Assim se conserva a tradição moral da tribu, e «pois que taes commemorações se referem á existencia e prosperidade da tribu, a ellas ligam os selvagens o mais vivo interesse.[11]»

E não é isto privativo da vida nomada; dá-se egualmente nas primeiras raças historicas. «Os frescos dos Egypcios, as pinturas muraes dos Assyrios, representam as acções dos seus grandes homens; as inscripções, como as da pedra Moabita, não rememoram senão os factos dos reis. Só por uma inducção difficil é que se póde colher outro ensinamento d’estes documentos primitivos, pinturas, hieroglyphos e inscripções[12]

Estamos, pois, sob a pressão terrîvel d’esta herança, segundo o pensador inglez, e não é verdade que a especie humana tenha eliminado, nos seus incessantes progressos, esta tendencia, aliás muito veneravel pela sua antiguidade.

Effeito de se não acceitarem as heranças a beneficio de inventario!...
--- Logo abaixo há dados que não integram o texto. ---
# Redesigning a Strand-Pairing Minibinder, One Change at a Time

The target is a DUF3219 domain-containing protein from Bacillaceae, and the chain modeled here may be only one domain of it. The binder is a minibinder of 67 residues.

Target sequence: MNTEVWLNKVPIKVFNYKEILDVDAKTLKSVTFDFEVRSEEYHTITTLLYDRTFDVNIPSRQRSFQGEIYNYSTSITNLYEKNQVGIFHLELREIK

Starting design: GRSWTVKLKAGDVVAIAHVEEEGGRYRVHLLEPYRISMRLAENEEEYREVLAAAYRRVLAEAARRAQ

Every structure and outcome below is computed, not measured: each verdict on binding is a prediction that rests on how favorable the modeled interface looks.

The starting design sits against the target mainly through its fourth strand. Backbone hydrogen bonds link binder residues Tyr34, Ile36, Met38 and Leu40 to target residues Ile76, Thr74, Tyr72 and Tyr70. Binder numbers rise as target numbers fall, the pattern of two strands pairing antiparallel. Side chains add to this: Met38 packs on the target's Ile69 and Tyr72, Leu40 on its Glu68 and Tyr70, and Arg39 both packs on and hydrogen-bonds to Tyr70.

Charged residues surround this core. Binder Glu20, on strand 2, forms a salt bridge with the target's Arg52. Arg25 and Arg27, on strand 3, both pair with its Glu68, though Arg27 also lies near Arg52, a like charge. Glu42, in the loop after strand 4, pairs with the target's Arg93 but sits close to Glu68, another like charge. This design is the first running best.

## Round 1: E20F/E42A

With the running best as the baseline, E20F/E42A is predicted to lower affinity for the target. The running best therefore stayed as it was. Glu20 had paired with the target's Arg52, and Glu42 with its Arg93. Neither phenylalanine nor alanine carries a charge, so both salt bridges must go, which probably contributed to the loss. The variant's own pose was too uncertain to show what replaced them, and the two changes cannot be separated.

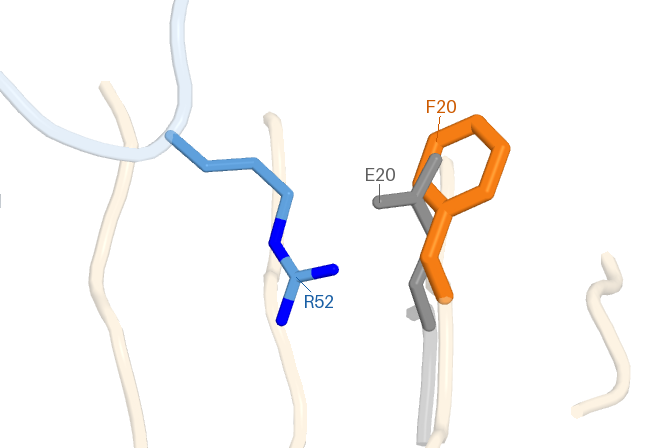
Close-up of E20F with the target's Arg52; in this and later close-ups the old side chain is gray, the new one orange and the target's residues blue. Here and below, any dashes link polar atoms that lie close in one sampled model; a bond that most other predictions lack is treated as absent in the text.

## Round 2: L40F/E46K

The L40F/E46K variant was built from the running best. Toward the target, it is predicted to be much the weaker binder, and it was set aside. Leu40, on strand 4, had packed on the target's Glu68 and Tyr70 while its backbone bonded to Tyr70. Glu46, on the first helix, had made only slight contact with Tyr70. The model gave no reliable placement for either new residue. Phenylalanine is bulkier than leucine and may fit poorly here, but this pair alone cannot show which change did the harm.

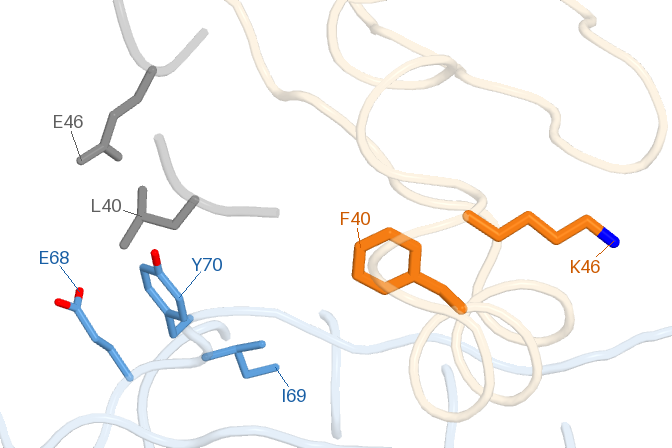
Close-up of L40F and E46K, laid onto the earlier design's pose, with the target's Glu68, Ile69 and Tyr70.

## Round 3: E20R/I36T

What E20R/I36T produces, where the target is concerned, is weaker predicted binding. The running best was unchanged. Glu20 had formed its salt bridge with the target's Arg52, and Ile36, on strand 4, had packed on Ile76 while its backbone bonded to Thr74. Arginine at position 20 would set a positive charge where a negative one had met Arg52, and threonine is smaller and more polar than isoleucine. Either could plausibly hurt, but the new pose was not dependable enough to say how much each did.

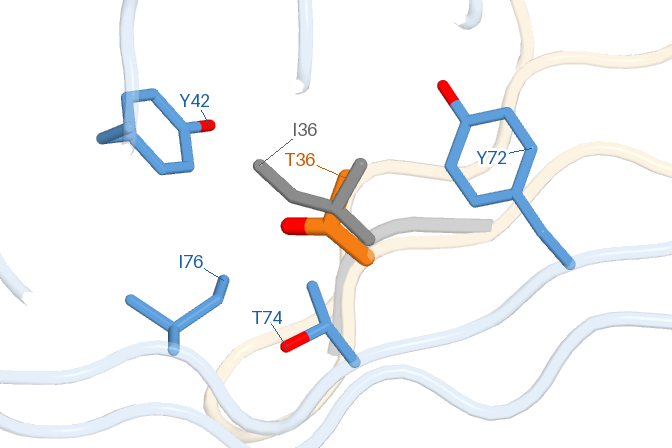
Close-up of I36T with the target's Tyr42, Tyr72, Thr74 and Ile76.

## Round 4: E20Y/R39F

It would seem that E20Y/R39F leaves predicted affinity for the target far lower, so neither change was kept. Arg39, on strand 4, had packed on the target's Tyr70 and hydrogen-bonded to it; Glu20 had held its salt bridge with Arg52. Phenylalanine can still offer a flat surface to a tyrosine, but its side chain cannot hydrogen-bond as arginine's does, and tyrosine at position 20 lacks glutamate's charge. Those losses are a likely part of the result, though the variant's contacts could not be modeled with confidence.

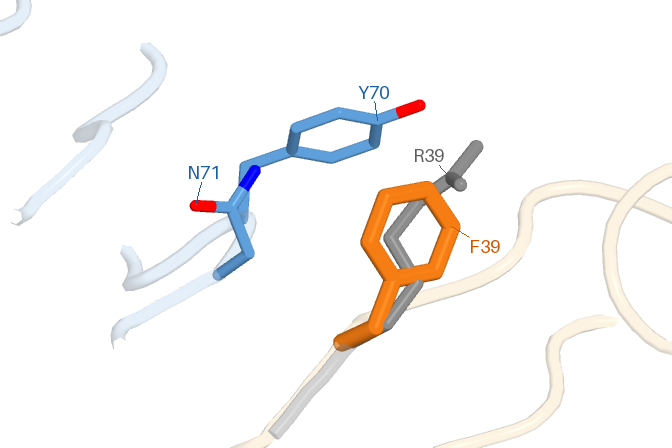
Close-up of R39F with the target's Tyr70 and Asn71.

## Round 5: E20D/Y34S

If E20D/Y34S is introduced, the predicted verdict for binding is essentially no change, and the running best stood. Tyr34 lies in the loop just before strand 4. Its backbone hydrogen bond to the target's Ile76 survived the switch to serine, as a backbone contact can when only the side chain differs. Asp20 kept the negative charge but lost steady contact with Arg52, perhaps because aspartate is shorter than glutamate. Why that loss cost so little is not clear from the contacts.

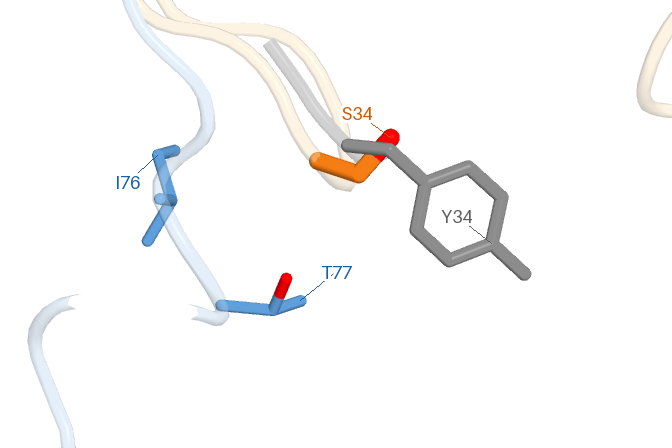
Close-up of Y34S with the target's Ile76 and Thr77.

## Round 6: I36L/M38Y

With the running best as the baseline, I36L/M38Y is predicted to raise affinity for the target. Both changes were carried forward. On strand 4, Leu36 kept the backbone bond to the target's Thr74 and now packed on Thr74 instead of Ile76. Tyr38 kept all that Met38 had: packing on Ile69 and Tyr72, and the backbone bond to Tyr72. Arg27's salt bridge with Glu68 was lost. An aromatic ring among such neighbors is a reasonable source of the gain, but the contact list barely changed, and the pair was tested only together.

Muitas causas favorecem grandemente a conservação d’aquelle preconceito: a universal predilecção pelas personalidades que, sendo uma qualidade activa do homem selvagem, é ainda, nas gerações actuaes, uma qualidade dominante; os encantos, as seducções que nos prendem ás anecdotas, ás aventuras dos homens celebres; e, finalmente, a infinita facilidade de, por este meio, se adquirir uma grande sciencia, sem as muitas fadigas, sem as custosas lucubrações que por outro processo se exigem.
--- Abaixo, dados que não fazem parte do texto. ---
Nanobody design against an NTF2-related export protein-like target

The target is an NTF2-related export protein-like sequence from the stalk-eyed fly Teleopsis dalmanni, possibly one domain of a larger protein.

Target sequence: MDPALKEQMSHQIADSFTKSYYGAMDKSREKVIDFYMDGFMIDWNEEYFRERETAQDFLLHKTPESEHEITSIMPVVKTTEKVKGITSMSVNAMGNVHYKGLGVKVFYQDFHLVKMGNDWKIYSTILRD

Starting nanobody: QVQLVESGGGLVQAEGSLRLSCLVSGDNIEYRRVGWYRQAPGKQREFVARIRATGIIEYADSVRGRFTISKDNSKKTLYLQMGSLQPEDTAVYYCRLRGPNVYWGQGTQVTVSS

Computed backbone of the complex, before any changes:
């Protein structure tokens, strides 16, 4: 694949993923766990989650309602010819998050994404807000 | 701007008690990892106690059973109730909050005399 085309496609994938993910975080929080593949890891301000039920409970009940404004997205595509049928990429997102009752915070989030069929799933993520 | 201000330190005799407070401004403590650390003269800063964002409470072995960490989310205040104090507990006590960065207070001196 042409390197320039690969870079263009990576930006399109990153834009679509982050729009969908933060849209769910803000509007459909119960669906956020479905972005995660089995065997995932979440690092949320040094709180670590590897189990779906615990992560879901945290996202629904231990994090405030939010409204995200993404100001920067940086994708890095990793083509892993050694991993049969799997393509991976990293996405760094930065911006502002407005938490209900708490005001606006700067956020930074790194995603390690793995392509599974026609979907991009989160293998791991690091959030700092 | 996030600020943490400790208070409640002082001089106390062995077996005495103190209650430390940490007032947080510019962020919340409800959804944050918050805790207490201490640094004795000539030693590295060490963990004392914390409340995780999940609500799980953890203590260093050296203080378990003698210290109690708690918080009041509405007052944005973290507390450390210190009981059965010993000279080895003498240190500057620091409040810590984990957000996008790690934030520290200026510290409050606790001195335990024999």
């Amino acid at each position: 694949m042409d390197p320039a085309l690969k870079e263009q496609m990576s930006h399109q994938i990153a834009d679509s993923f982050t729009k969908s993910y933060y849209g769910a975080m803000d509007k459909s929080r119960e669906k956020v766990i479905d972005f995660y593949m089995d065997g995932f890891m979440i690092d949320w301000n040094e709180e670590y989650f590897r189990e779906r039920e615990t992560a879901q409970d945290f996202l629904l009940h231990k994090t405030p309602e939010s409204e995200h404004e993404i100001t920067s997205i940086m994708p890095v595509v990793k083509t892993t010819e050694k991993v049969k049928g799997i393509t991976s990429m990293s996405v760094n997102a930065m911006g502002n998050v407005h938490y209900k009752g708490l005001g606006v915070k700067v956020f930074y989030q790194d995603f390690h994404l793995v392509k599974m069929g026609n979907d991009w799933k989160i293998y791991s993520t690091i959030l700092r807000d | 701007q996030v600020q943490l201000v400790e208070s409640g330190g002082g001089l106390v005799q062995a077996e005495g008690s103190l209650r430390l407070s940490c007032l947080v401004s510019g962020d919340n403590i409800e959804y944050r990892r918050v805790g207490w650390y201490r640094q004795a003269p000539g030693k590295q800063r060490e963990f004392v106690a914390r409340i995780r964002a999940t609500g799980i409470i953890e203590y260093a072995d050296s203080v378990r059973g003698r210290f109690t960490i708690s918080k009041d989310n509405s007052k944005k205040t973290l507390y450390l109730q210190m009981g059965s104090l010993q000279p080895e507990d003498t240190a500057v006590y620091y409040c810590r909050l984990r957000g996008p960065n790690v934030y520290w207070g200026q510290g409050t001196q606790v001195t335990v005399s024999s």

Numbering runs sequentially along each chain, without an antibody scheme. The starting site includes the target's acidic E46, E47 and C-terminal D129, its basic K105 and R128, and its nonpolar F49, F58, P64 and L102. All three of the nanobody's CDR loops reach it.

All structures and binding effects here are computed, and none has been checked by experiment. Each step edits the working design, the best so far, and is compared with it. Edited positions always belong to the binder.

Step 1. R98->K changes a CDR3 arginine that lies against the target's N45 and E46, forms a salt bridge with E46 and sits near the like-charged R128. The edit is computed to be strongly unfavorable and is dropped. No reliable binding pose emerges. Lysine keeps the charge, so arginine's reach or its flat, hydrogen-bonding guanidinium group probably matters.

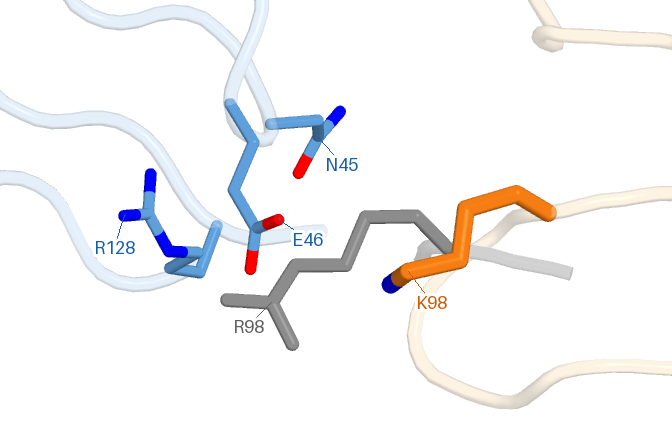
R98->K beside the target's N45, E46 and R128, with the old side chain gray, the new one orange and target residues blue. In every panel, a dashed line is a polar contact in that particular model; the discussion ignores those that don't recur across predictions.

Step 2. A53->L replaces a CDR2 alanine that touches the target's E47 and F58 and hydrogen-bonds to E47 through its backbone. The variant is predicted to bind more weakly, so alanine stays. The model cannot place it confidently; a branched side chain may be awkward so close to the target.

Eis, muito por alto, a explicação de Spencer a respeito da origem d’aquella inclinação da nossa especie, e sobre a sua permanencia no entendimento humano. Aproveitando da theoria o que ella tem de acceitavel, diz: «É mister reconhecer que ha alguma verdade na theoria dos grandes homens. Limitada ás sociedades primitivas, cuja historia apenas se constitue dos esforços feitos pelos homens para se destruirem e subjugarem uns aos outros, podemos admittir que tal theoria se harmonisa perfeitamente com os factos, mostrando-nos o chefe da tribu na plena posse d’uma grande importancia,—posto seja muito pequena a parte attribuida áquelles que obedecem ao commando d’esse chefe... Mas o seu erro capital consiste em suppôr que o que foi verdadeiro outr’ora é sempre verdadeiro, e que relações entre governantes e governados, possiveis e uteis n’uma certa epoca, são uteis e possiveis em todo o tempo[13]

As nossas duvidas referem-se ao modo por que Spencer explica a conservação da theoria dos grandes homens, e tambem á porção de verdade que tal theoria encerra.